What is aspect ratio?

Or “What is the difference between 4:3 and 16:9?” “Why should I care about aspect ratio?”

A 4:3 image inside a 16:9 screen. Extra space could have been used for graphs!

Suppose you’re having a meeting for all your top executives and they’ve spent a lot of time putting together presentations with spreadsheets and charts and graphs. The day of the event the first executive loads her slide deck, but the image doesn’t fill the screen. There’s gaps along the edges. You’ve got pretty big screens but the actual presentation seems smaller. What’s the problem? The aspect ratio of the source material and displays don’t match.

The aspect ratio is how wide an image is compared to how tall it is. For example, if a screen has an aspect ratio of 16:9, it could be 16 inches by 9 inches, 16 feet by 9 feet, or 32 feet by 18 feet. Ideally the aspect ratio of your source material and screen will be the same.

A widescreen image inside a 4:3 screen. Unused space could have been used for extra extra-terrestials!

Why should you care about aspect ratio? It’s possible you could pay for a wide screen TV but then only show standard 4:3 material leaving gaps on the left and right. That’s space your presenters could have used for charts. Or graphs! You might order a large projection screen and not use the top and bottom due to widescreen content.
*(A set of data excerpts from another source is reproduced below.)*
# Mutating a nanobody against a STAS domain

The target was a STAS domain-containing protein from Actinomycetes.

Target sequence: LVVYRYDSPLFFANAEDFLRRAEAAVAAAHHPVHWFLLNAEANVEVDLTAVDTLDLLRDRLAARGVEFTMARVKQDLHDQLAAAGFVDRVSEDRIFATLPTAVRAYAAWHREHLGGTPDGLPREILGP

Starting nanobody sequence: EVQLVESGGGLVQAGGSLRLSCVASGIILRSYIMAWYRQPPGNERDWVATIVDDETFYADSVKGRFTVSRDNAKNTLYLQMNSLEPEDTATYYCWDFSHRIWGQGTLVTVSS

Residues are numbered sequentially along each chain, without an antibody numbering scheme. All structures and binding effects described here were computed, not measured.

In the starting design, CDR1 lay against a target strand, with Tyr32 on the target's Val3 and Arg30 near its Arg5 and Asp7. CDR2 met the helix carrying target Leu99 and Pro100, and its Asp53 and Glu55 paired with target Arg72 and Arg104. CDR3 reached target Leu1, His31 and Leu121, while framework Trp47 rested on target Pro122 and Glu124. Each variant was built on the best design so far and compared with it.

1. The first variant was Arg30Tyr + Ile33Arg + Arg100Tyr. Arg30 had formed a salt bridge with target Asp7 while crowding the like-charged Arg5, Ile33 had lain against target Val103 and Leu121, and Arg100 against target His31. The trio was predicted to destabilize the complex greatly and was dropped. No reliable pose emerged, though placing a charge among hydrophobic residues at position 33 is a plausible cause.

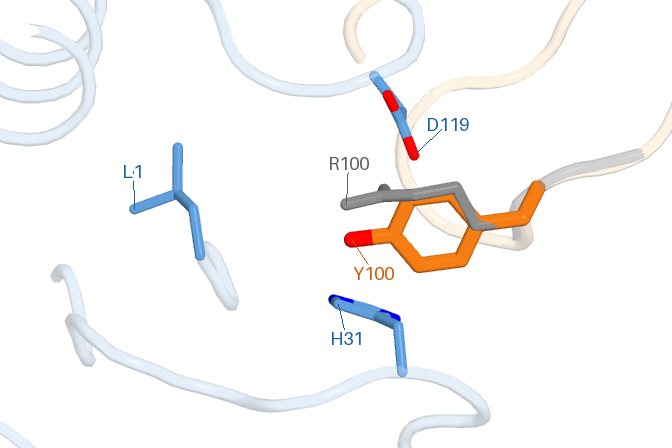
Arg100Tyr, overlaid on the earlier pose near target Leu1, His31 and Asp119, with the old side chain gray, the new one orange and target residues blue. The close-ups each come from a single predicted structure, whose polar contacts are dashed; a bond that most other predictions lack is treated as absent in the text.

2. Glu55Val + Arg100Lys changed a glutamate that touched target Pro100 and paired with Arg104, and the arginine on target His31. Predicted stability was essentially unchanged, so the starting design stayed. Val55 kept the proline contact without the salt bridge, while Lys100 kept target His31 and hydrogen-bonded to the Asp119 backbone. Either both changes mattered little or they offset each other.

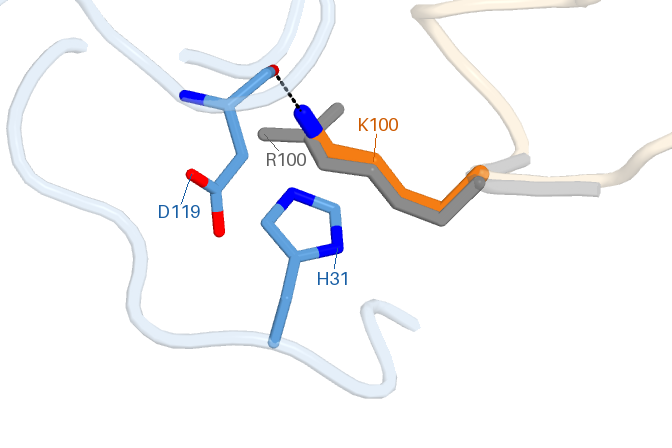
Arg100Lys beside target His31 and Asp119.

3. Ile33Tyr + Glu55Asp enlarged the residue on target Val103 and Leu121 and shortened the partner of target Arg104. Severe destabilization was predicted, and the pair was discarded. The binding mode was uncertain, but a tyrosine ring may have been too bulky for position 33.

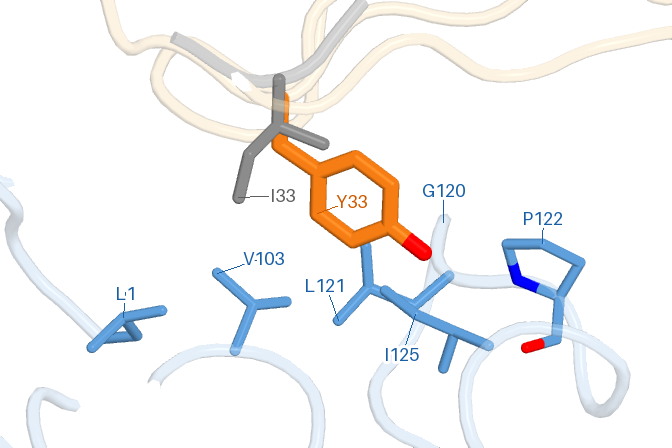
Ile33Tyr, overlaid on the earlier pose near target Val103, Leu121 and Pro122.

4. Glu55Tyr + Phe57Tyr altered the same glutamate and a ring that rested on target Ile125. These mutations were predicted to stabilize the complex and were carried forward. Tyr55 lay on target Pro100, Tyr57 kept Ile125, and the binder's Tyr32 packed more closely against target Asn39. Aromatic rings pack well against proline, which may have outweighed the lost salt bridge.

Not only is there a question of unused space, but some people don’t care for it aesthetically.

As you’re putting together materials ideally you’ll communicate to both your presenters and AV partner what the desired ratio is. That way you’re getting the most bang for your buck, using the screen you paid for and presenting the best version of your content.

In the past the most common format for slideshows like powerpoint in the U.S. was 4:3, but because of the popularity of wide screen TVs increasingly the standard is 16:9. I’m actually simplifying a bit, there’s a huge range of aspect ratios, but for event audio visual in the U.S. these will be the most common. If you’re interested there’s a great wikipedia article with more info.